Beta thalassemia, on the other hand, is an inherited blood disorder affecting red blood cells, causing anemia and resulting in symptoms such as fatigue and shortness of breath. Infants with beta thalassemia may experience failure to thrive, jaundice, and feeding difficulties. Complications of beta thalassemia may include an enlarged spleen, liver, and heart, misshapen bones, and delayed puberty. Treatment is personalized based on the severity of the disease, often involving regular blood transfusions that can lead to iron buildup and necessitate numerous hospital visits. While stem cell transplant from a matched donor offers a cure, it remains accessible to only a small fraction of individuals with beta thalassemia. Consequently, beta thalassemia entails lifelong treatment, substantial healthcare resource utilization, and ultimately results in reduced life expectancy, diminished quality of life, and decreased lifetime earnings and productivity. In the U.K., the average age of death for individuals with TDT is approximately 55.

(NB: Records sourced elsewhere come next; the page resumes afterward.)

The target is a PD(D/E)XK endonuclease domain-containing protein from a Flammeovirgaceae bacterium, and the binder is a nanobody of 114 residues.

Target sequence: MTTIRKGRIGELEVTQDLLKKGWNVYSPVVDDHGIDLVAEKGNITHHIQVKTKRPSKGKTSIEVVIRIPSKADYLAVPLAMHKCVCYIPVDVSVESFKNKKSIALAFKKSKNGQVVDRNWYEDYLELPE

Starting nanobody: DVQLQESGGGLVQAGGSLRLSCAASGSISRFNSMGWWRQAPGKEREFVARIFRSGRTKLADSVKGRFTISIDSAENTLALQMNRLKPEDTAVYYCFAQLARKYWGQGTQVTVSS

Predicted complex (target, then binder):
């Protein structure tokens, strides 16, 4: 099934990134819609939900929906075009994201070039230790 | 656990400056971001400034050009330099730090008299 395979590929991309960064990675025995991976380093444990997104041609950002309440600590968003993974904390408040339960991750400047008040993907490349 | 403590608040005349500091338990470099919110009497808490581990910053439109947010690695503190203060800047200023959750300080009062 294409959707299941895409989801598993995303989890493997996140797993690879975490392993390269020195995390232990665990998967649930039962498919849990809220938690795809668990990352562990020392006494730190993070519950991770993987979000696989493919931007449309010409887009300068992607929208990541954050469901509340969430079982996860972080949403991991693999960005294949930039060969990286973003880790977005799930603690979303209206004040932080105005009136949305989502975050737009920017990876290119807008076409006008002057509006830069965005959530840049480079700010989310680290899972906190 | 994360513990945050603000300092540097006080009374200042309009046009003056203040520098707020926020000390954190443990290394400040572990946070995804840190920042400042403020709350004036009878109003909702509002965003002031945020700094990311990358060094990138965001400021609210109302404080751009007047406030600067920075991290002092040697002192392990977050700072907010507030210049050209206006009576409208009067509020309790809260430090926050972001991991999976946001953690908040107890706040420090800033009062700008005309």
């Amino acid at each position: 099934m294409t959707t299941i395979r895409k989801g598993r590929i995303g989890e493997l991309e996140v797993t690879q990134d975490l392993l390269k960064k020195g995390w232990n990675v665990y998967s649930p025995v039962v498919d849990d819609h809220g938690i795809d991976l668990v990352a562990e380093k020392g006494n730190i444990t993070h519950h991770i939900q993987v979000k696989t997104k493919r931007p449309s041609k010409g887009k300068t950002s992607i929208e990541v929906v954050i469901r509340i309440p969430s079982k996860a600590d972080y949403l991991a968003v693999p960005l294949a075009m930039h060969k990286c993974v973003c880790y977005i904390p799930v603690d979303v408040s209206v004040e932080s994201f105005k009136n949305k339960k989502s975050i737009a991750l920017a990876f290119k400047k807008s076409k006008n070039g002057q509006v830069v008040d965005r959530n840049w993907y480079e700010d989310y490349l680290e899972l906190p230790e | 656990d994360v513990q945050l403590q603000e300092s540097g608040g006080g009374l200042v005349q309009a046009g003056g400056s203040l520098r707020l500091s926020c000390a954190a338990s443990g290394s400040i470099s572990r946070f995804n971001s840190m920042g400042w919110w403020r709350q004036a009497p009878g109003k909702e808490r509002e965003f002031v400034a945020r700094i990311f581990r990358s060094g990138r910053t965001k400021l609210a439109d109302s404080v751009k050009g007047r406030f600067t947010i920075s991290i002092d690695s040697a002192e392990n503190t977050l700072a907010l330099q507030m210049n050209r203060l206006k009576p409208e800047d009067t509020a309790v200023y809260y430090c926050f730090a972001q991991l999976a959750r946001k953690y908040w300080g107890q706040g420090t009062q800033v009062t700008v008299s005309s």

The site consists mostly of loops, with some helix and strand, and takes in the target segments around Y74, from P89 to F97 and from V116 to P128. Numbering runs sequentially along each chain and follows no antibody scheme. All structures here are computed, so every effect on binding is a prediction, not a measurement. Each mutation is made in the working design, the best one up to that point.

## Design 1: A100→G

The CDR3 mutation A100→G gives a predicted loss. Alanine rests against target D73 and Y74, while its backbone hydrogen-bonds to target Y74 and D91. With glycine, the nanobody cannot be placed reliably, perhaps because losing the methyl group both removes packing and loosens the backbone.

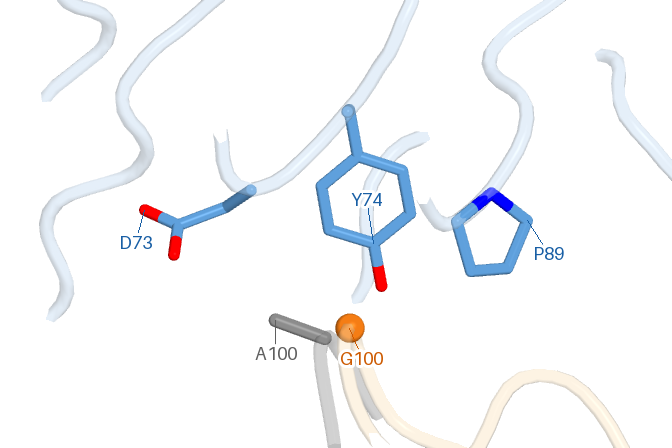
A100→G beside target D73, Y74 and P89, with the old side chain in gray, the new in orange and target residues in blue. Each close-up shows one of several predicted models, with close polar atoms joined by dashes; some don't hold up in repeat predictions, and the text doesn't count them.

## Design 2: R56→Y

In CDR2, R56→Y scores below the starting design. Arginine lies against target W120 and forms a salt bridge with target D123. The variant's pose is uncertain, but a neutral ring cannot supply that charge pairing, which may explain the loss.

CASGEVY™ (exagamglogene autotemcel [exa-cel]) is a genetically modified autologous CD34+ cell enriched population containing human hematopoietic stem and progenitor cells edited ex vivo by CRISPR/Cas9 at the erythroid-specific enhancer region of the BCL11A gene.
The latest data from pivotal trials, which are still ongoing, were presented at the European Hematology Association Congress in June 2023.
Exa-cel is currently under review by the European Medicines Agency, the Saudi Food and Drug Authority, and the U.S. Food and Drug Administration (FDA). The FDA has assigned Priority Review for SCD and Standard Review for TDT, with target action dates set for December 8, 2023, and March 30, 2024, respectively.